══ Records provided
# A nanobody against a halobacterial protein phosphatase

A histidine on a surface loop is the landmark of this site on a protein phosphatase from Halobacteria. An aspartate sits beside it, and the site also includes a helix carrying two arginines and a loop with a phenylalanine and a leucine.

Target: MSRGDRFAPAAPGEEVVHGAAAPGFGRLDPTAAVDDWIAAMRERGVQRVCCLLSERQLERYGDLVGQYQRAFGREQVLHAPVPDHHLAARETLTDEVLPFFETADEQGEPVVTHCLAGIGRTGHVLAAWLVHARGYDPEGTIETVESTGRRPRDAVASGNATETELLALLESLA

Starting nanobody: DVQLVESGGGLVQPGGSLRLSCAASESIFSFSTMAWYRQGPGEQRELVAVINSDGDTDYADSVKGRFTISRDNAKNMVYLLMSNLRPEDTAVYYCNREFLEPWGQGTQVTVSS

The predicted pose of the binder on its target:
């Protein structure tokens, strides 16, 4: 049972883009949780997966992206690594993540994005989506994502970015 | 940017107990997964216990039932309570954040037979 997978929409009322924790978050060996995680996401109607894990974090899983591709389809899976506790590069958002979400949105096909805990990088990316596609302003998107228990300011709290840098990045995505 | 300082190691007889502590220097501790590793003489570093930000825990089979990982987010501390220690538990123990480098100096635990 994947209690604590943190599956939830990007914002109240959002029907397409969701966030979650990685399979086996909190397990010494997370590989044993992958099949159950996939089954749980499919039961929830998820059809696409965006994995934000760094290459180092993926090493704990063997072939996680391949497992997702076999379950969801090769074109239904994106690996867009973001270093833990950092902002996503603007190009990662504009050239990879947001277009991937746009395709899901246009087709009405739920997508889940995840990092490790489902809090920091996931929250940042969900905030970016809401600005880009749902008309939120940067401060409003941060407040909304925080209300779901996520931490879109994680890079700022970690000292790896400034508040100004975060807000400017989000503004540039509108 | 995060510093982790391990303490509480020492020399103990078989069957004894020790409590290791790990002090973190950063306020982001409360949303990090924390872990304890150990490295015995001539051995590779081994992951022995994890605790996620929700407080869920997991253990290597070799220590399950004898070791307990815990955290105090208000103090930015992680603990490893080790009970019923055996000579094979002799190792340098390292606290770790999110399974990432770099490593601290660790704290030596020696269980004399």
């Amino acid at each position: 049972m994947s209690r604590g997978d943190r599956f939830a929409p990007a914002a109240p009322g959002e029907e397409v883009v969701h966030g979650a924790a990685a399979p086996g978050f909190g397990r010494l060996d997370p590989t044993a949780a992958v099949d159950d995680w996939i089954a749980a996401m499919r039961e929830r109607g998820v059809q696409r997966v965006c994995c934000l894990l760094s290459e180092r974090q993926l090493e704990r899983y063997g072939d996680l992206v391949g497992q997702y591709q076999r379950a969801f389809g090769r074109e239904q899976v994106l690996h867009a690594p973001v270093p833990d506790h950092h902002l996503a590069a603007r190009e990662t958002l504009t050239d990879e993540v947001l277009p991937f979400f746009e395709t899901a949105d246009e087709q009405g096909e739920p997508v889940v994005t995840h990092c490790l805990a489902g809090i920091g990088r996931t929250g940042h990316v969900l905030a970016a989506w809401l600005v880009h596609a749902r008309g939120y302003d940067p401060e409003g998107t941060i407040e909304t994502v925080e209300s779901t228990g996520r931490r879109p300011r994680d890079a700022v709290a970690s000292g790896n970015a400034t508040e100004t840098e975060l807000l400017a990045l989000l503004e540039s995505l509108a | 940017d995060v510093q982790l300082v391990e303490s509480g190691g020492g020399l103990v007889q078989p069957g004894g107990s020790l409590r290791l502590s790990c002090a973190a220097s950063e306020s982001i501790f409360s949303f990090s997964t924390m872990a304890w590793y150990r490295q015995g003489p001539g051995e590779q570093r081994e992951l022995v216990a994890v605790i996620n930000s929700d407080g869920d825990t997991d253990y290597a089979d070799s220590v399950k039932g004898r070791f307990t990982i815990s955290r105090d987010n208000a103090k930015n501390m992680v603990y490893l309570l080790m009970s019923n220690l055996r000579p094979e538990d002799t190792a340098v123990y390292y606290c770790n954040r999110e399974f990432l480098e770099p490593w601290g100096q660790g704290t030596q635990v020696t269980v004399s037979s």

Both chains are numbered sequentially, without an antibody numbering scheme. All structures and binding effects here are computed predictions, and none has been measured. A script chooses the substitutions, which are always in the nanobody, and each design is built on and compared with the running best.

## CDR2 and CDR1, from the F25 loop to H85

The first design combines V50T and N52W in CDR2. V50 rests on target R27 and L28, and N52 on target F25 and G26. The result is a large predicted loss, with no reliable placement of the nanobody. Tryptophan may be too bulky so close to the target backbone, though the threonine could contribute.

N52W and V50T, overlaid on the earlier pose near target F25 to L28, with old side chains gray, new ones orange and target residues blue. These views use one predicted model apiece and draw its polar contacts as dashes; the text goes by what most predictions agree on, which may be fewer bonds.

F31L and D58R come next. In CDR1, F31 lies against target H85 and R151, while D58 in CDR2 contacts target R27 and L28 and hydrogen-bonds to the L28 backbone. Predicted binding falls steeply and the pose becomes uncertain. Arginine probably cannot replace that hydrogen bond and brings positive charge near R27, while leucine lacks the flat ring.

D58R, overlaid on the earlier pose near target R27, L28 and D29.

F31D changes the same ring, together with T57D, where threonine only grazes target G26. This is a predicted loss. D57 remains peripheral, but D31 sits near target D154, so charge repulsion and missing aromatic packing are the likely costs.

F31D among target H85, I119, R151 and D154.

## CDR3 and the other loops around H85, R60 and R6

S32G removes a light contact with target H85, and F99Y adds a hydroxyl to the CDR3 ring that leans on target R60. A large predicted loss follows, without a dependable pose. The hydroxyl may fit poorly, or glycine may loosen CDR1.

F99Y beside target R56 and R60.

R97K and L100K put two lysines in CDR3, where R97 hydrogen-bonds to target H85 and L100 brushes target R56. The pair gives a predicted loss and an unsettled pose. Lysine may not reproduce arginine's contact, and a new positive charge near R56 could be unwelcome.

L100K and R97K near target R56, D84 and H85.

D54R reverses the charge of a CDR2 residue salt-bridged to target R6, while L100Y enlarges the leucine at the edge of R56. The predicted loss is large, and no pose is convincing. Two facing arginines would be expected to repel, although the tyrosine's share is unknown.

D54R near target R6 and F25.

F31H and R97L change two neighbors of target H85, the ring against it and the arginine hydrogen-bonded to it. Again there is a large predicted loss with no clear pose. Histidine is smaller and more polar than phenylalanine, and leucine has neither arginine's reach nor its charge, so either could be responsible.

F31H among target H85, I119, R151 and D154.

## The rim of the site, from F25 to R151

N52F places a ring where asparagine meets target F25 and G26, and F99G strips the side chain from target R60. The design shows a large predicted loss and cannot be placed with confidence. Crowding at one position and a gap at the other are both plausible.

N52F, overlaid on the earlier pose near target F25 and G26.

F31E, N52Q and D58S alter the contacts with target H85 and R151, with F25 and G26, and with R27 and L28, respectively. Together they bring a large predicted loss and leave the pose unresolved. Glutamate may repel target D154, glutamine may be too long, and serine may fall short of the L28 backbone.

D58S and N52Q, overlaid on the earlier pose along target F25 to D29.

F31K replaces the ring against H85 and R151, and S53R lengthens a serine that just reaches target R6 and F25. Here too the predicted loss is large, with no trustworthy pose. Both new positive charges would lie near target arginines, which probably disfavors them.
════
Within the listing above, locate the line containing "L100K and R97K near target R56, D84 and H85." and the line containing "D54R near target R6 and F25.". Reproduce those two lines and all lines between them exactly, with nothing added.

> Written response:
L100K and R97K near target R56, D84 and H85.

D54R reverses the charge of a CDR2 residue salt-bridged to target R6, while L100Y enlarges the leucine at the edge of R56. The predicted loss is large, and no pose is convincing. Two facing arginines would be expected to repel, although the tyrosine's share is unknown.

D54R near target R6 and F25.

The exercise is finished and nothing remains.